Усилия Испанца не пропали даром – одна из улиц в Баку была названа именем брата, и уже несколько лет шли разговоры об установке памятника на родине героя в одном из апшеронских селений.

– Получены уникальные документы... – Грузный Испанец из-за одышки старался мало двигаться, и поэтому все, что могло ему понадобиться, находилось под рукой – в ящиках стола, в нескольких коробках, лежащих у него в ногах, двух портфелях на подоконнике и в нижнем отделении шкафа, до которого он мог дотянуться. – Хочешь посмотреть?

Отказаться было неудобно; каждый азербайджанец, по искреннему убеждению Испанца, должен был стремиться узнать получше жизнь замечательного героя.

– Вот ответ из Центрального архива. В двадцать первом году он, – Испанец вскинул глаза и скользнул почтительным взглядом по портрету, – уже через год после установления советской власти в Азербайджане, действовал в Средней Азии. – Папка с новыми документами была извлечена из шкафа, где лежали семейные деньги: видимо, новые сведения действительно считались ценными. – И как действовал! Несколько лет возглавлял борьбу с басмачеством в целой области! Я уже обратился к руководству республики с предложениями.

– Какими? – Вопрос был задан из вежливости, догадаться о предложениях Испанца было несложно: назвать какую-либо улицу именем славного борца за будущее народов, повесить мемориальную доску на доме, в котором он жил, опубликовать в республиканских газетах статьи, отражающие среднеазиатский период деятельности героя, приурочив это к очередной дате его рождения.

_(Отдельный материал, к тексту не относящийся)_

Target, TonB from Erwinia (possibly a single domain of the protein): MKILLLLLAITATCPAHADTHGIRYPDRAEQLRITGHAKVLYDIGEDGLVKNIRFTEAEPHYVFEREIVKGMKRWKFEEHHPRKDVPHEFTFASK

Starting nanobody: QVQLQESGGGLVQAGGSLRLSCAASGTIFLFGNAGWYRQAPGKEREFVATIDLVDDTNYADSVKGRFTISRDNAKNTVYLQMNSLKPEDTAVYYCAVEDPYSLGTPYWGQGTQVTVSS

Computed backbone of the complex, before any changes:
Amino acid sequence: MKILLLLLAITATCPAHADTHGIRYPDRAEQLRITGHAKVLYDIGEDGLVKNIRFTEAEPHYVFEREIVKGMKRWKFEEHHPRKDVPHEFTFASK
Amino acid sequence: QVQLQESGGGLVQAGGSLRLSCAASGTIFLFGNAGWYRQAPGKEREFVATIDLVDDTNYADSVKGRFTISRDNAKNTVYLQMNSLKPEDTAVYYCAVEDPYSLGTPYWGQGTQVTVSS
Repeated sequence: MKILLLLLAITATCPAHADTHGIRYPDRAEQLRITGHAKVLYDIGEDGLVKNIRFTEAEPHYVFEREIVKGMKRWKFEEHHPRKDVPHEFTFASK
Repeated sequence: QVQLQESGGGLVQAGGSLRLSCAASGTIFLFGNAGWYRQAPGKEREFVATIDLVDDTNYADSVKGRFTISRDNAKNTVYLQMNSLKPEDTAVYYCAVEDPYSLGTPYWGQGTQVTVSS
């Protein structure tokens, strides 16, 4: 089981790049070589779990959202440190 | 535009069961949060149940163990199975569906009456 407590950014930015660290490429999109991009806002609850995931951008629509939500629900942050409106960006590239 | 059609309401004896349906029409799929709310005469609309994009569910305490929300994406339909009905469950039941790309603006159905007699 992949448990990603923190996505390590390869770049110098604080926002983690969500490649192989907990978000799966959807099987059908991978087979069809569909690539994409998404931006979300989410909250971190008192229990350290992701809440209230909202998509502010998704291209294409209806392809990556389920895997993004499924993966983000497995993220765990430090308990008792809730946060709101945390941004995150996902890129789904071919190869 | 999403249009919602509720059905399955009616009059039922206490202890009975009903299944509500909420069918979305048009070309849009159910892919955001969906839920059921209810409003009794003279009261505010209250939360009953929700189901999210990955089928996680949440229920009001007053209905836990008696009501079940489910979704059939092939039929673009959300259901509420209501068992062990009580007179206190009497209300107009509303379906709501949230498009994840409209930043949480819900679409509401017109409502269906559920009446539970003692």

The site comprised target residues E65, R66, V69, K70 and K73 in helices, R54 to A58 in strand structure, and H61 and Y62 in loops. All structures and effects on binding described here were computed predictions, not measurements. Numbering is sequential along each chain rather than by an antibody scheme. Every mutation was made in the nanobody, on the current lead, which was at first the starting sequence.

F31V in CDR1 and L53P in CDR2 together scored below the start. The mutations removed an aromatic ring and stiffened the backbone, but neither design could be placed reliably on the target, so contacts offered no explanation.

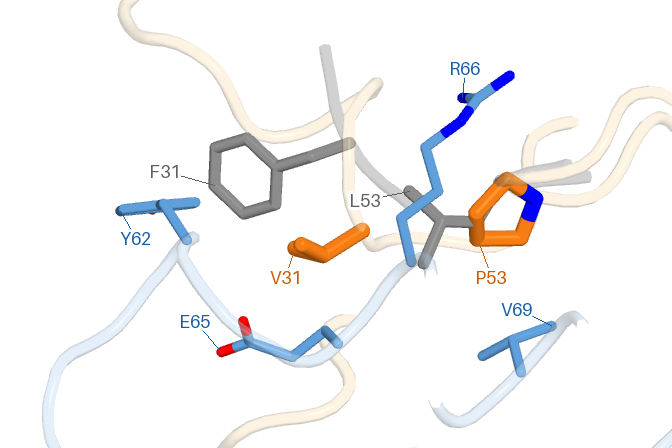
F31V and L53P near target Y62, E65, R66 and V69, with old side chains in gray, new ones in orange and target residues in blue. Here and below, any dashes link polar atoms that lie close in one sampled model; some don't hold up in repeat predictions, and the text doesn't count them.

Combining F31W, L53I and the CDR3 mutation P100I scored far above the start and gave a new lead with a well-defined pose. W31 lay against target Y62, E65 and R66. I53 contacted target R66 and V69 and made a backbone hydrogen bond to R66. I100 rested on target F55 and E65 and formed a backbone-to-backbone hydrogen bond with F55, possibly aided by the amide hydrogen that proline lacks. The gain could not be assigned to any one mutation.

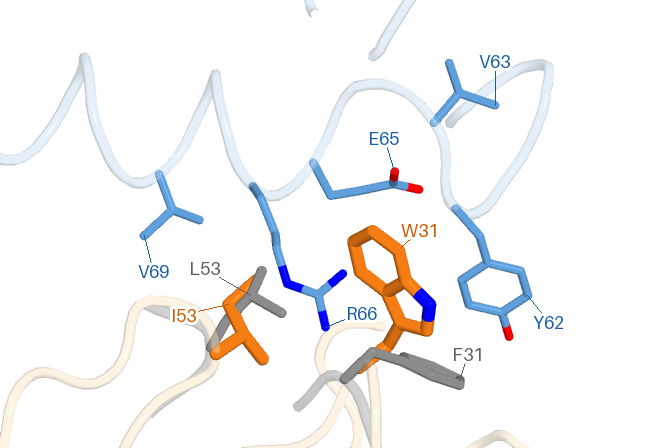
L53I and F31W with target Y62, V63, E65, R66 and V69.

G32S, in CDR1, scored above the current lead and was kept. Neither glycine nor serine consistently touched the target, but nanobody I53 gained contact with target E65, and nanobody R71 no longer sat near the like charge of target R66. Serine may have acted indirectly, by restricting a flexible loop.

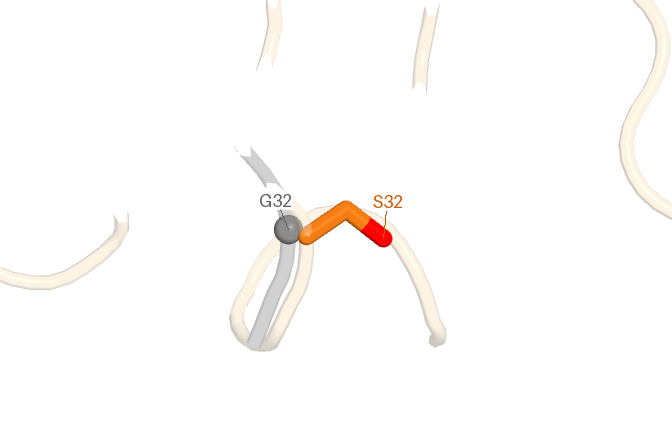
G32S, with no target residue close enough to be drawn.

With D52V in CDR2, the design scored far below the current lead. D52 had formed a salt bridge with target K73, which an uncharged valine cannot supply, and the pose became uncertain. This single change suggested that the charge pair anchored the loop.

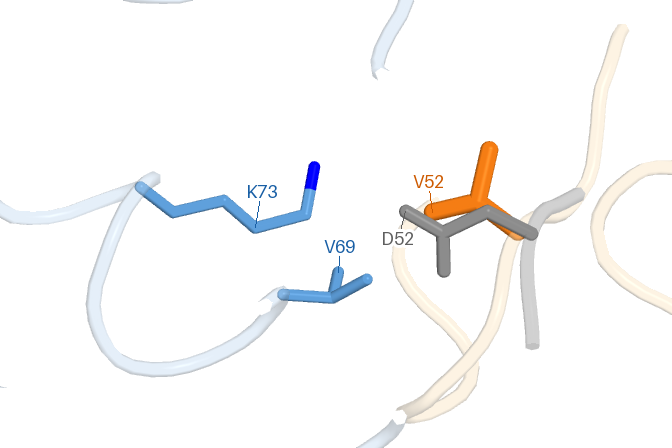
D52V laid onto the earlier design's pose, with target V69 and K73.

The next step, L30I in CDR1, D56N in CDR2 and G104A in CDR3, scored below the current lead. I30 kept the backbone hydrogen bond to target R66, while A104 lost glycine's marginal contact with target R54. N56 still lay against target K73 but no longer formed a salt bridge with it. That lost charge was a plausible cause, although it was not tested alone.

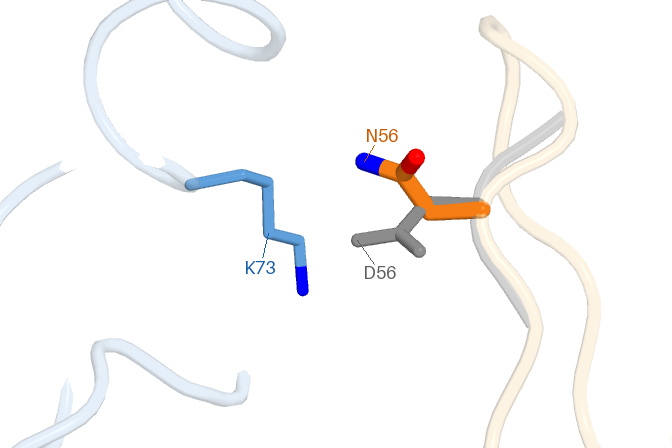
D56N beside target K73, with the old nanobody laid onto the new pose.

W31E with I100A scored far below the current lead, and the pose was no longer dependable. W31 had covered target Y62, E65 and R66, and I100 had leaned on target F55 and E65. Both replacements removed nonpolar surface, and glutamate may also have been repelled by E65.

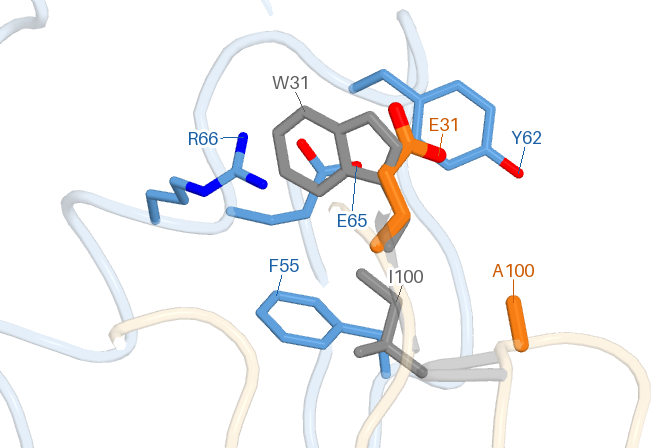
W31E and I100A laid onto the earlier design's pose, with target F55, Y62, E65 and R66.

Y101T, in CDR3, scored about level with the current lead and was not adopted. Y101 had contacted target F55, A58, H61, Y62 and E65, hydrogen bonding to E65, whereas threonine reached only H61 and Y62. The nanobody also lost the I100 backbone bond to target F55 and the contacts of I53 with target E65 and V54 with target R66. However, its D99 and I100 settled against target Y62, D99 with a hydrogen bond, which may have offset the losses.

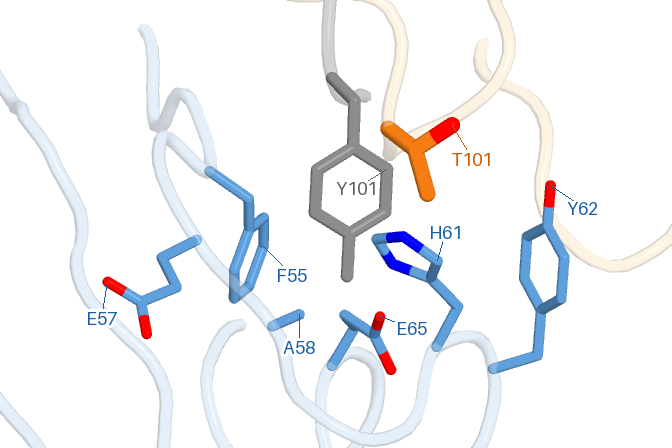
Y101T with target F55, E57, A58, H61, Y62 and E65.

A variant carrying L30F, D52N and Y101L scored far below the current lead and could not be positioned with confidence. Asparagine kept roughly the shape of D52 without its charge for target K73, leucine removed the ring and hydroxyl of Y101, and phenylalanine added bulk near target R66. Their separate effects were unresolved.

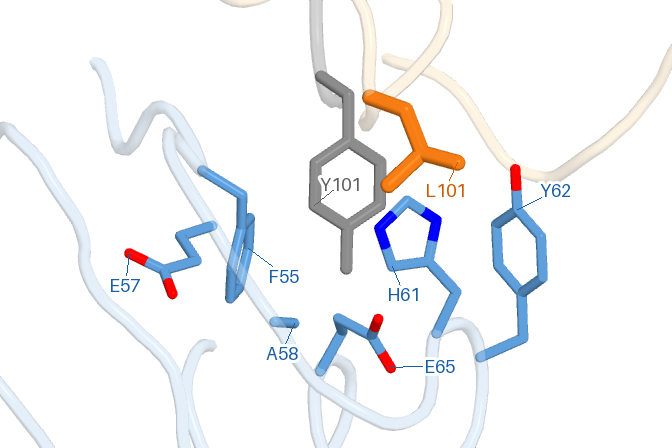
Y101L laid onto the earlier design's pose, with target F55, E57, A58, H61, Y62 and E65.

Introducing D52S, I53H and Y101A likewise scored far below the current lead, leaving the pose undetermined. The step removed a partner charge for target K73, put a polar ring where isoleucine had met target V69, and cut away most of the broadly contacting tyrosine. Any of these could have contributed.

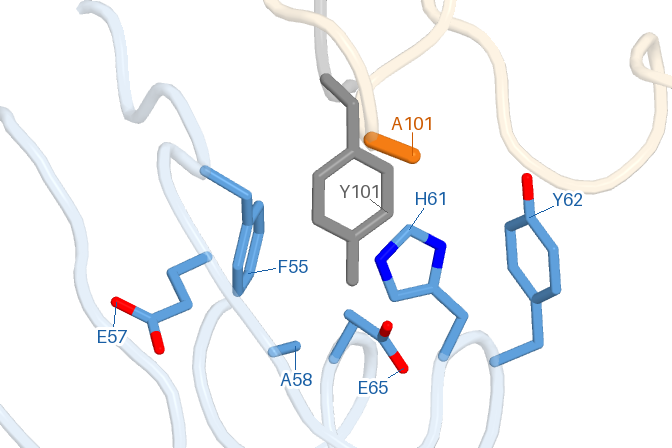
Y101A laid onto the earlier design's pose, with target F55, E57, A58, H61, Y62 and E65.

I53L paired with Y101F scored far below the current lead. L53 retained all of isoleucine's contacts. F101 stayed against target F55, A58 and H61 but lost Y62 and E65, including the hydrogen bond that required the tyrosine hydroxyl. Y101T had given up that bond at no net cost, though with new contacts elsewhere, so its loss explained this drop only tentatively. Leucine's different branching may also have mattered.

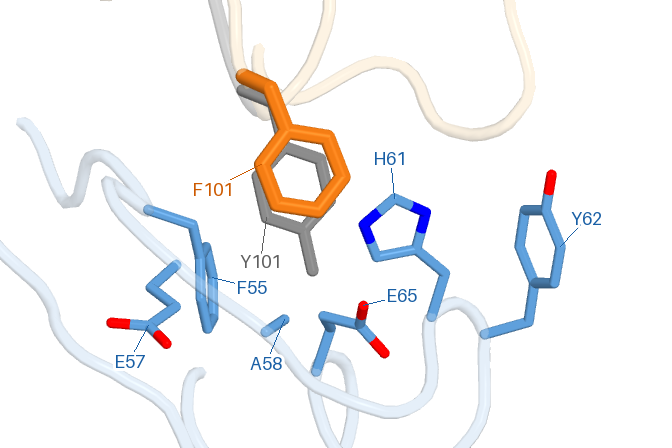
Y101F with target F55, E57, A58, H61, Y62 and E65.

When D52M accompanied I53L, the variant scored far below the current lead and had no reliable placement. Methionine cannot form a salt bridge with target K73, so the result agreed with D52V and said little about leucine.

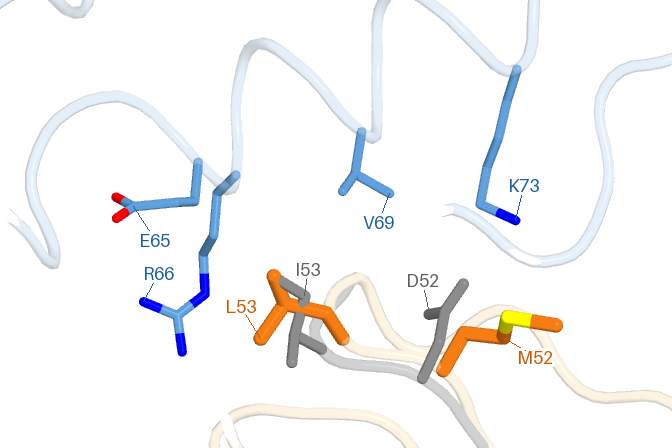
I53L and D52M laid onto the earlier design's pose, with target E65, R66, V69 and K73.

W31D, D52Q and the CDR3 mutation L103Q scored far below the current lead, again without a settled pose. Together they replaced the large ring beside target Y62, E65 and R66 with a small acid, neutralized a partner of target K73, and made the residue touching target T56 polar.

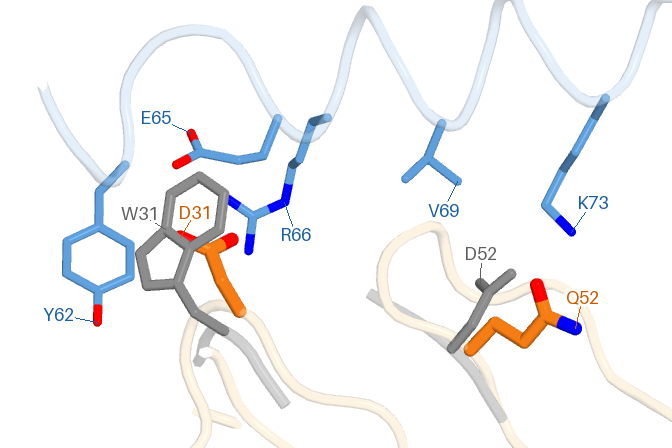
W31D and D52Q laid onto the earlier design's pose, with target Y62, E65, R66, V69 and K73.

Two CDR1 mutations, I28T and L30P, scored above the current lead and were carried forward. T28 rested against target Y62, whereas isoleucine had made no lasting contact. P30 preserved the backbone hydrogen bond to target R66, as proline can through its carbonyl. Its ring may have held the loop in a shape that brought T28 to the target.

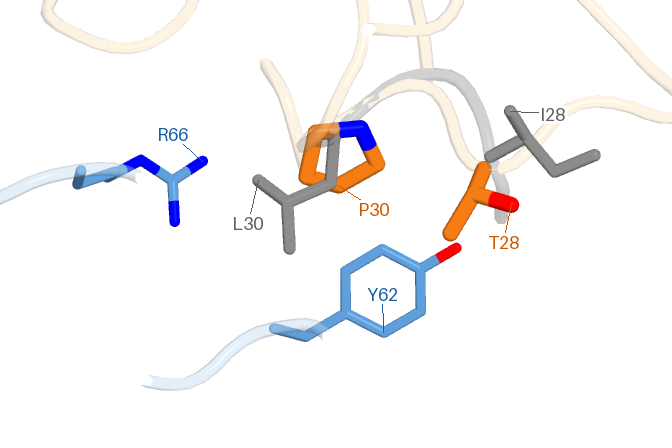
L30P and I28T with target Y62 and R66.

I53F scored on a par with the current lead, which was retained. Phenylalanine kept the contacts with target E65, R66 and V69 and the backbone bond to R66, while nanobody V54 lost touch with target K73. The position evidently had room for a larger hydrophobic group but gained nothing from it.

Так оно примерно и оказалось: пока Испанец зачитывал копию своего письма к руководству одной из республик Средней Азии, я с удивлением рассматривал странную фотографию, лежащую в толстой папке, перехваченной черной резиной. На ней были запечатлены все члены семьи Испанца, включая жену племянника (сына младшей сестры, умершей от рака несколько лет назад), с дочерью от первого мужа-латыша. В центре, естественно, восседал в своем кресле Испанец, точно в таком же берете, как у брата; остальные сгруппировались вокруг него. Под фотографией рукой Испанца было написано: "В центре сидит родной брат Мухтара Каспийского (таков был псевдоним брата в пору его революционной деятельности; в Испании он действовал под другим именем) с членами семьи", и подробно перечислялось, кто кому кем приходится, а главное, кем каждый приходится Испанцу и, следовательно, покойному Мухтару Каспийскому.